Provided records
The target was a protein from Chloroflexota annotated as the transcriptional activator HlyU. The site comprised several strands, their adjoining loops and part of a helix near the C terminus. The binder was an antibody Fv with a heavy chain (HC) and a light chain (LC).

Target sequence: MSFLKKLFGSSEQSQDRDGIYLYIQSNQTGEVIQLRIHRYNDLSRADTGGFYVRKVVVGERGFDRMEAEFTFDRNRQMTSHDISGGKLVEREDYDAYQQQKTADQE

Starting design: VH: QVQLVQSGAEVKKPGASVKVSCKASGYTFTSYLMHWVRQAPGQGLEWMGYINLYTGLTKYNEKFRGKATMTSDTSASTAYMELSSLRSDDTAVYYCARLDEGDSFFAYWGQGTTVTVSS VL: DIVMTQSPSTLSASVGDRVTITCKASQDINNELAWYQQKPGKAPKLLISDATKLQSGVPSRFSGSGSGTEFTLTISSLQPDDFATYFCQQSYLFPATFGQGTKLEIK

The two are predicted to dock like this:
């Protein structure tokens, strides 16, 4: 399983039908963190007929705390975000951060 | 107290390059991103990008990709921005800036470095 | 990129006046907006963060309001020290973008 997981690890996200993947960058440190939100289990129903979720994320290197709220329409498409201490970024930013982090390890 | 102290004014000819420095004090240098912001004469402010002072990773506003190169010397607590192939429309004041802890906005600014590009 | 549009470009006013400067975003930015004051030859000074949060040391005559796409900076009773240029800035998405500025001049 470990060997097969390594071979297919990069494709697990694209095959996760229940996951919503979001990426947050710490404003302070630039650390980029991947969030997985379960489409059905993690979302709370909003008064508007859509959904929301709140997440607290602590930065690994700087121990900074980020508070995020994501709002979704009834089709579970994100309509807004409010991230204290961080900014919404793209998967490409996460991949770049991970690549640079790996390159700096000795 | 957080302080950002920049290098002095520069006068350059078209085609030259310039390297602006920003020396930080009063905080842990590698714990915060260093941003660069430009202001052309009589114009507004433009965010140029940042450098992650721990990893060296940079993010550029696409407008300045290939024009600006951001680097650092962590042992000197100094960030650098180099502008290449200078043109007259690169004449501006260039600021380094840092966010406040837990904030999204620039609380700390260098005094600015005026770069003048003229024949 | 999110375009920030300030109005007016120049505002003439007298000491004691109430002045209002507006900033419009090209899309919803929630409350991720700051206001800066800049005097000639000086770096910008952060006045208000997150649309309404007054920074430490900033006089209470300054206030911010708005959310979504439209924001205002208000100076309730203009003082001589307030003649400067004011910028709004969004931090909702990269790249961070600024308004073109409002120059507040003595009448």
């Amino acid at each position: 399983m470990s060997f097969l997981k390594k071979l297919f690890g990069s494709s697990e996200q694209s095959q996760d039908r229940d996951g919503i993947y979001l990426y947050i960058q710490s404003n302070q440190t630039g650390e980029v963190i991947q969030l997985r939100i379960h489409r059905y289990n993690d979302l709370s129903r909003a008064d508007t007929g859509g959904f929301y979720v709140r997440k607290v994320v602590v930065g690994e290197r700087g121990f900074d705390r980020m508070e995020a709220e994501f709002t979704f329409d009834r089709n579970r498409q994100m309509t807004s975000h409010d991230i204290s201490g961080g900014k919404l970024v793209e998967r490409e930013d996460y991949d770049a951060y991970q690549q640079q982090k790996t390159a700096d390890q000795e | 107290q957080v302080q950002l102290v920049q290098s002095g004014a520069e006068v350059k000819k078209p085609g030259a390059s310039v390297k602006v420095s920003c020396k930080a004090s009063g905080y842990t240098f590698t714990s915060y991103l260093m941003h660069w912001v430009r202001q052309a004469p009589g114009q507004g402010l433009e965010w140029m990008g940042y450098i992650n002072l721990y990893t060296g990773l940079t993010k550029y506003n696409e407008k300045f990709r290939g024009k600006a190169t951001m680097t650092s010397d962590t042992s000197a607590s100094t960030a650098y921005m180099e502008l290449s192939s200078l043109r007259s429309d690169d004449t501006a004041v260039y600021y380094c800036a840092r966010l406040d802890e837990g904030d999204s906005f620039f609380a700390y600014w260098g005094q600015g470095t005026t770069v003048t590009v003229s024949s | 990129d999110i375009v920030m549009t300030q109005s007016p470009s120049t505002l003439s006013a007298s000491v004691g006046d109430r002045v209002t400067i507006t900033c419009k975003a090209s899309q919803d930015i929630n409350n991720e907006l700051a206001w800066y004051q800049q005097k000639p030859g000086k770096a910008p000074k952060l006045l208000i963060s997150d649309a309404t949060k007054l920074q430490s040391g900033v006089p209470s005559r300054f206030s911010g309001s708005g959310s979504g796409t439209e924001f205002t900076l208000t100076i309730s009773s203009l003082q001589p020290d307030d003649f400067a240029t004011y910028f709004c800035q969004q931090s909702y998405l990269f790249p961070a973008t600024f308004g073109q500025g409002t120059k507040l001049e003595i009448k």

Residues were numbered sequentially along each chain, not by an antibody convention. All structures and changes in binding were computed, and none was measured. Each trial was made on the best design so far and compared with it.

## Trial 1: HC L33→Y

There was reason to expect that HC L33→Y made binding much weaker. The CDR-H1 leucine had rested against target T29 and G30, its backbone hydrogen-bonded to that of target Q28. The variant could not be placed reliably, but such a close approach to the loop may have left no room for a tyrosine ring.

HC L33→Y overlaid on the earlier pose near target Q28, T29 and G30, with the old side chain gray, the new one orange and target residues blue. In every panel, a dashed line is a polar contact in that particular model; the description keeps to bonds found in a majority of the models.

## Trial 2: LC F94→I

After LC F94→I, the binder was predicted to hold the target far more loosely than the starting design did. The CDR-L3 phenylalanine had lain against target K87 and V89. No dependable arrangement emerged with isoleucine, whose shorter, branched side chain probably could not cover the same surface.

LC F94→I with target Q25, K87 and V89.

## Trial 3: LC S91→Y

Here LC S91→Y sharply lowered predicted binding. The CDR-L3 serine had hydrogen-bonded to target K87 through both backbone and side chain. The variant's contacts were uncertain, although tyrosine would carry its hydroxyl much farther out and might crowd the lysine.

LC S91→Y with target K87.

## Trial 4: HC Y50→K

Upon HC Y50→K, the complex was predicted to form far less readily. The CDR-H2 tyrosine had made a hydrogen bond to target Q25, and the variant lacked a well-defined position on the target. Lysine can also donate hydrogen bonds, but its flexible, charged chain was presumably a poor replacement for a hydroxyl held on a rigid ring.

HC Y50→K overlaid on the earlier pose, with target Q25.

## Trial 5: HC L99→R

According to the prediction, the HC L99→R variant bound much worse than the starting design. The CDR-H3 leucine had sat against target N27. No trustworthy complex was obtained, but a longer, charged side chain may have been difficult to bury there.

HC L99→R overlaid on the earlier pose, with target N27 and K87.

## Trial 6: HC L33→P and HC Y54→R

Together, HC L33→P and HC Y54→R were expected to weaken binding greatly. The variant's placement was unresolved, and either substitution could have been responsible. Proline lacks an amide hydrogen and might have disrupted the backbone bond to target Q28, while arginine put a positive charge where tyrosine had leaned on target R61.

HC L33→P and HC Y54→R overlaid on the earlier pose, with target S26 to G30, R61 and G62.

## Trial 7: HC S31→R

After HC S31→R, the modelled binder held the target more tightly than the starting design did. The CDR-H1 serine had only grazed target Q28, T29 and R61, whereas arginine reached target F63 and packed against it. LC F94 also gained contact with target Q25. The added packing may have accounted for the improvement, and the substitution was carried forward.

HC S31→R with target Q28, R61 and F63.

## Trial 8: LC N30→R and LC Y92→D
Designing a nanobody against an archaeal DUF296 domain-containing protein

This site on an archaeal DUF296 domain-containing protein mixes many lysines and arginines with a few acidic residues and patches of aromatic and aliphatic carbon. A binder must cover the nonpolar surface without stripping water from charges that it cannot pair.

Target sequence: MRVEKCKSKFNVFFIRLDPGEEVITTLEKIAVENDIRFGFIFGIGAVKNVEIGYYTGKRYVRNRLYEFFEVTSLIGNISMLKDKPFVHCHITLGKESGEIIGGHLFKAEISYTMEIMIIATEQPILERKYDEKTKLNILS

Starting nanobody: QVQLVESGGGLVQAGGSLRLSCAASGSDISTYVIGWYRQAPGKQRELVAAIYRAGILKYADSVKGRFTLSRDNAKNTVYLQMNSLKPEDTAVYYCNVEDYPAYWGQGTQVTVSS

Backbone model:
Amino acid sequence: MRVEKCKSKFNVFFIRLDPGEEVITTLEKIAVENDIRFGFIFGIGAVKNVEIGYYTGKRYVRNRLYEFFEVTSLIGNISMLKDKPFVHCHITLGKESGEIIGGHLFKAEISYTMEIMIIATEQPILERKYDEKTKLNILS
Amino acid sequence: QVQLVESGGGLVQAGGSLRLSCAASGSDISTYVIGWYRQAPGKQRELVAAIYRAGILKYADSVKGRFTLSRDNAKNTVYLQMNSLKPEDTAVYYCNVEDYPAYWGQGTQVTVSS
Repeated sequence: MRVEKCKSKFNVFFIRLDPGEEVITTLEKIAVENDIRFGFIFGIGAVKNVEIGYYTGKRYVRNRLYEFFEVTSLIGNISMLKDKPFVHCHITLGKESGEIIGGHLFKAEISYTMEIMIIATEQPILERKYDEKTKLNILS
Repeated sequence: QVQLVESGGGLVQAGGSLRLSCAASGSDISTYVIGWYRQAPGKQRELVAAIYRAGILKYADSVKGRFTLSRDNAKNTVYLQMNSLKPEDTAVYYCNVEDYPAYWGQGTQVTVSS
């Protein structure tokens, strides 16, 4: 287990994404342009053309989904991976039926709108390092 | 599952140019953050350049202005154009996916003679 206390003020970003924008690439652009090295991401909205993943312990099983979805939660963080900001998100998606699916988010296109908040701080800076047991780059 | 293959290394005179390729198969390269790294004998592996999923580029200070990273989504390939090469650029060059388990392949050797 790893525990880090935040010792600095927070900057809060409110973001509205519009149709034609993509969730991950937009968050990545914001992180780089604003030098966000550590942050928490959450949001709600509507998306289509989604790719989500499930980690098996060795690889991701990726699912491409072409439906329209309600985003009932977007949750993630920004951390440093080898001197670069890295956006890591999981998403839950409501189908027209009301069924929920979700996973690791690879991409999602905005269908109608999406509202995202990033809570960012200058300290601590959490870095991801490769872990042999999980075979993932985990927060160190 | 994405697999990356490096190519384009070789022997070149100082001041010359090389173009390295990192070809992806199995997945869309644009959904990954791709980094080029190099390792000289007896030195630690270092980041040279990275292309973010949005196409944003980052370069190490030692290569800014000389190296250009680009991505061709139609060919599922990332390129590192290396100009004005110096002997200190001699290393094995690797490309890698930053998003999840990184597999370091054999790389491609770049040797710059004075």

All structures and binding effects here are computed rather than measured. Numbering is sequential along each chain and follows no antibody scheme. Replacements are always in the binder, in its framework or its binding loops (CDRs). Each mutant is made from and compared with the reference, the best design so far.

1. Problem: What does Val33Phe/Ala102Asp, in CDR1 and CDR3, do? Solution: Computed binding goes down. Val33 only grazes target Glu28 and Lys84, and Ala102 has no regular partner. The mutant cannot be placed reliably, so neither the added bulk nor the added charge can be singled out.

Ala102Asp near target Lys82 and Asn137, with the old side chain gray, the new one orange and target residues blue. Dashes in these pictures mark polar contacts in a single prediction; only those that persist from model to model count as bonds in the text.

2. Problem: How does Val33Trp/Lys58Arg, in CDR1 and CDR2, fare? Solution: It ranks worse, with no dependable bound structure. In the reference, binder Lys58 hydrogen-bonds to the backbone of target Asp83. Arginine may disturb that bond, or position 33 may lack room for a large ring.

Exercise
From the entries above, extract only the lines running from the one containing "## Trial 1: HC L33→Y" through the one containing "## Trial 6: HC L33→P and HC Y54→R", inclusive.

Answer space
## Trial 1: HC L33→Y

There was reason to expect that HC L33→Y made binding much weaker. The CDR-H1 leucine had rested against target T29 and G30, its backbone hydrogen-bonded to that of target Q28. The variant could not be placed reliably, but such a close approach to the loop may have left no room for a tyrosine ring.

HC L33→Y overlaid on the earlier pose near target Q28, T29 and G30, with the old side chain gray, the new one orange and target residues blue. In every panel, a dashed line is a polar contact in that particular model; the description keeps to bonds found in a majority of the models.

## Trial 2: LC F94→I

After LC F94→I, the binder was predicted to hold the target far more loosely than the starting design did. The CDR-L3 phenylalanine had lain against target K87 and V89. No dependable arrangement emerged with isoleucine, whose shorter, branched side chain probably could not cover the same surface.

LC F94→I with target Q25, K87 and V89.

## Trial 3: LC S91→Y

Here LC S91→Y sharply lowered predicted binding. The CDR-L3 serine had hydrogen-bonded to target K87 through both backbone and side chain. The variant's contacts were uncertain, although tyrosine would carry its hydroxyl much farther out and might crowd the lysine.

LC S91→Y with target K87.

## Trial 4: HC Y50→K

Upon HC Y50→K, the complex was predicted to form far less readily. The CDR-H2 tyrosine had made a hydrogen bond to target Q25, and the variant lacked a well-defined position on the target. Lysine can also donate hydrogen bonds, but its flexible, charged chain was presumably a poor replacement for a hydroxyl held on a rigid ring.

HC Y50→K overlaid on the earlier pose, with target Q25.

## Trial 5: HC L99→R

According to the prediction, the HC L99→R variant bound much worse than the starting design. The CDR-H3 leucine had sat against target N27. No trustworthy complex was obtained, but a longer, charged side chain may have been difficult to bury there.

HC L99→R overlaid on the earlier pose, with target N27 and K87.

## Trial 6: HC L33→P and HC Y54→R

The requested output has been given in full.